Records excerpted from a collection:
----

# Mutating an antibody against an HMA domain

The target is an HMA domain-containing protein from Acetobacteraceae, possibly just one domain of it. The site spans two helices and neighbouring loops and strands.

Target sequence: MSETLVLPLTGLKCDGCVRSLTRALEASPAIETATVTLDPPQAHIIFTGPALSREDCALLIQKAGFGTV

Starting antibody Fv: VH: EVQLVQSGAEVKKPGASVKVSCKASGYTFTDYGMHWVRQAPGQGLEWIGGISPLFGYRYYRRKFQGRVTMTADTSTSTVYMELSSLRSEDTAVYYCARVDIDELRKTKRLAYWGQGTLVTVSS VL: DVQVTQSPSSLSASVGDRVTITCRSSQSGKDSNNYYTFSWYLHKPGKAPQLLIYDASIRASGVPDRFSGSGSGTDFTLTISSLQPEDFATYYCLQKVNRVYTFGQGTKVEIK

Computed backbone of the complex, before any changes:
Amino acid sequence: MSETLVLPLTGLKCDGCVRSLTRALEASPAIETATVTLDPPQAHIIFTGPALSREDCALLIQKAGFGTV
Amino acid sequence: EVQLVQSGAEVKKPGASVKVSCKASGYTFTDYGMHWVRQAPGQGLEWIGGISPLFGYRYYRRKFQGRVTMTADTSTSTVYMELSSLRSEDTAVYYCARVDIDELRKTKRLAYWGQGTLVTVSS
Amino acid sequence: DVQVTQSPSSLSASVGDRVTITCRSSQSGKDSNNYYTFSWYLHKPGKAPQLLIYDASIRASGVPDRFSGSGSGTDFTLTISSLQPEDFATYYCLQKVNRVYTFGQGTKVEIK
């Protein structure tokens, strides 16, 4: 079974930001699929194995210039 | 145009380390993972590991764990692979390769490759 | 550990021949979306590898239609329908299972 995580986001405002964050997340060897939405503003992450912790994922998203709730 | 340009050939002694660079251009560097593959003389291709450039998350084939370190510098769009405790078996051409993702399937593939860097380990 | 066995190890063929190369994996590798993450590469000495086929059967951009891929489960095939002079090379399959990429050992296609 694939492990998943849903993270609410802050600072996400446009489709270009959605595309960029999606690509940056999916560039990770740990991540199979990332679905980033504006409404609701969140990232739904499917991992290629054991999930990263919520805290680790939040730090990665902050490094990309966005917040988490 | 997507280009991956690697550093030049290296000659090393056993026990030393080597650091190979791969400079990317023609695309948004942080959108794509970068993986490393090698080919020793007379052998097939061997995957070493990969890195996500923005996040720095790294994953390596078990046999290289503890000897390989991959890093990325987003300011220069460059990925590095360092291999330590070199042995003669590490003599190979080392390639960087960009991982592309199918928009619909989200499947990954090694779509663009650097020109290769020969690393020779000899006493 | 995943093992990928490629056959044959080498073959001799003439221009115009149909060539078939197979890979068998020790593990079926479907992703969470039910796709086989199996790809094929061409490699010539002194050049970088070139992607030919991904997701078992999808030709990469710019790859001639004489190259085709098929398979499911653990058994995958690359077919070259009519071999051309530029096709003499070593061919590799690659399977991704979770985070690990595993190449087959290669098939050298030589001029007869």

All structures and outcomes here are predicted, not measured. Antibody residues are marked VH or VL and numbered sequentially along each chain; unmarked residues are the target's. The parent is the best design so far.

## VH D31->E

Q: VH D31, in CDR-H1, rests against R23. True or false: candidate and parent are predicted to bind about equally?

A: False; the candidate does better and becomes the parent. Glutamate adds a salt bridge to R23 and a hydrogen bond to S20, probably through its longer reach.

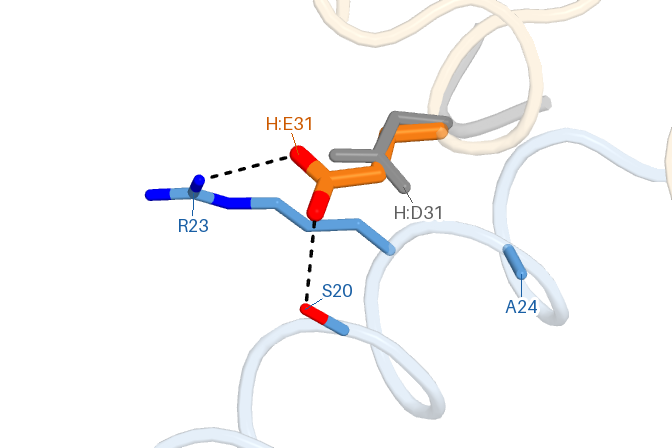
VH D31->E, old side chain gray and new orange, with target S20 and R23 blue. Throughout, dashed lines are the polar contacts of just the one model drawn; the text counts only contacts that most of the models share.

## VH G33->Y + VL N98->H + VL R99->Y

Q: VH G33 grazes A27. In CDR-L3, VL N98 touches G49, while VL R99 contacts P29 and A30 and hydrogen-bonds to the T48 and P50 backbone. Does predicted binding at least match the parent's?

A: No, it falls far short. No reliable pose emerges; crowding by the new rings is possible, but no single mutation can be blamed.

----

> Assignment
Print exactly, and print only, the lines from the line with "Q: VH D31, in" through the last line of the entries, both ends included. No pictures belong in the result.

> Task response
Q: VH D31, in CDR-H1, rests against R23. True or false: candidate and parent are predicted to bind about equally?

A: False; the candidate does better and becomes the parent. Glutamate adds a salt bridge to R23 and a hydrogen bond to S20, probably through its longer reach.

VH D31->E, old side chain gray and new orange, with target S20 and R23 blue. Throughout, dashed lines are the polar contacts of just the one model drawn; the text counts only contacts that most of the models share.

## VH G33->Y + VL N98->H + VL R99->Y

Q: VH G33 grazes A27. In CDR-L3, VL N98 touches G49, while VL R99 contacts P29 and A30 and hydrogen-bonds to the T48 and P50 backbone. Does predicted binding at least match the parent's?

A: No, it falls far short. No reliable pose emerges; crowding by the new rings is possible, but no single mutation can be blamed.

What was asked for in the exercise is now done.